The aim of the changes was to make the elections more democratic by opening the ballot box to more parents. Yet it came in the midst of a crushing pandemic, when many families’ attention may have been elsewhere. The CECs are relatively obscure bodies, and parents had to sift through an overwhelming roster of more than 100 candidates in some districts. Most voting happened online, which could disadvantage those with limited access to technology or the internet. Some of the city’s districts with the highest shares of low-income students — areas that also have been hard-hit by COVID — cast significantly fewer ballots.
In District 3, Liu was the top vote-getter with more than 700 votes. In East New York’s District 19, which includes roughly the same number of students but has more than double the poverty rate, the top vote-getter garnered 39 votes. The education department did not respond to repeated requests for voter data broken down by the school that the parent’s child attends.

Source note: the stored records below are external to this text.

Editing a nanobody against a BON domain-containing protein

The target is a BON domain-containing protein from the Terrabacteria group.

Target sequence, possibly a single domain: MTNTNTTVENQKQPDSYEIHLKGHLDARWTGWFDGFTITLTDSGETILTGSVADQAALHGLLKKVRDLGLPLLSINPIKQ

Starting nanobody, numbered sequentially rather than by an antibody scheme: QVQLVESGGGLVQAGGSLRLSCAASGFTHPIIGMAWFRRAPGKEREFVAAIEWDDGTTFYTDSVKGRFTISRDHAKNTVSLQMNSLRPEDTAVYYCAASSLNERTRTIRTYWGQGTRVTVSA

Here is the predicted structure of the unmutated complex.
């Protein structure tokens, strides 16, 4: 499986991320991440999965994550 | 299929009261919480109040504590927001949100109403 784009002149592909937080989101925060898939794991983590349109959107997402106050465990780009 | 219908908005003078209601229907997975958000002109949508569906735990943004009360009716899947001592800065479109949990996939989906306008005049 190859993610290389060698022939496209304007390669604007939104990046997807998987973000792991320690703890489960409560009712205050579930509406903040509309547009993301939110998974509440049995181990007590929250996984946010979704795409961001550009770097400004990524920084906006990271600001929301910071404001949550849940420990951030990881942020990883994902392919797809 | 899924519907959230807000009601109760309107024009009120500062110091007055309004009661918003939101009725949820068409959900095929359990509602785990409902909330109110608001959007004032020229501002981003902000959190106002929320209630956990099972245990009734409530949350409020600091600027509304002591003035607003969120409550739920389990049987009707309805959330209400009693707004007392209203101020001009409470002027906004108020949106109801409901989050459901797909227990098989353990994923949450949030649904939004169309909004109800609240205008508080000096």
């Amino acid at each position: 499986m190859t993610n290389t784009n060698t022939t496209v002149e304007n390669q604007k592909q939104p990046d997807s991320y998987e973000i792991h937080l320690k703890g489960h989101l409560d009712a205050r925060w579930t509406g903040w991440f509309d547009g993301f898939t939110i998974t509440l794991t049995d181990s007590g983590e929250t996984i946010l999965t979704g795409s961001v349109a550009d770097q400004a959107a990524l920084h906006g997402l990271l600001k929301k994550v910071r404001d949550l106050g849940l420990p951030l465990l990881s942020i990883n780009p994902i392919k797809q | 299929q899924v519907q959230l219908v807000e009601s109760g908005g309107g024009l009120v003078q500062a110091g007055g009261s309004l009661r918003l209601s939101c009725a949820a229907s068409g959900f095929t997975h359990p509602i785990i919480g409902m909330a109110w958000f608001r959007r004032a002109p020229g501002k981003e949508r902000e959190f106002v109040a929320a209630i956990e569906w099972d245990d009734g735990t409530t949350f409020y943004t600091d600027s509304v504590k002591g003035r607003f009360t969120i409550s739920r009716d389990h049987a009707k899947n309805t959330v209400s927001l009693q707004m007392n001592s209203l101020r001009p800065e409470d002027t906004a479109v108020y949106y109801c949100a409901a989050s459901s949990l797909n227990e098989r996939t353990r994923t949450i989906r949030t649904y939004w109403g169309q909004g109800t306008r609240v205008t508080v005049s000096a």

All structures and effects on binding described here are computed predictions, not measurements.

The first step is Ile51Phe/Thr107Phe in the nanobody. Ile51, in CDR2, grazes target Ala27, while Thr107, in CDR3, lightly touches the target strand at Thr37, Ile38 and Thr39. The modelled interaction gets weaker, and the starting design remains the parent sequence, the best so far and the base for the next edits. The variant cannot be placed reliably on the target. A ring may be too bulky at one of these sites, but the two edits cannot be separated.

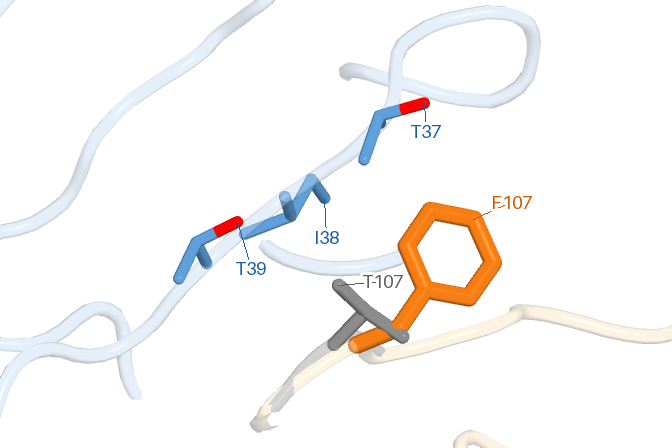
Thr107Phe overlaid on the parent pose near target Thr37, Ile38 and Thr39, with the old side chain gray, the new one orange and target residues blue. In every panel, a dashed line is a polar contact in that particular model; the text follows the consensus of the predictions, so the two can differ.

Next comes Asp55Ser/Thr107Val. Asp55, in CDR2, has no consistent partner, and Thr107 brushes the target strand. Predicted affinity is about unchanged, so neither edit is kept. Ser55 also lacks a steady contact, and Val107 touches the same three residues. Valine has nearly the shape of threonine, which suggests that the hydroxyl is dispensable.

“Turnout in general was so low, but where was turnout so high?” Broshi asked. “It’s easy to rally a group of people around their anxiety that they’re losing access to a benefit for their children, or an advantage for their children.”
Broshi acknowledged it’s important to listen to formal institutions like the CECs, or organized bodies like PTAs, but said she hopes the education department will also consider “who doesn’t end up at the table.” She was concerned that could include parents who feel targeted by the harsh rhetoric that has become commonplace at CEC meetings, which have become bruising and full of personal attacks from the public and fellow council members.
Broshi suspects that parents who sought appointments to the council from the borough president, who can install two members, will withdraw themselves from consideration given the shift on the CEC in District 2.
“It’s going to remove people from the conversation, I think, from the CEC level because of the toxic, vitriolic rhetoric,” she said.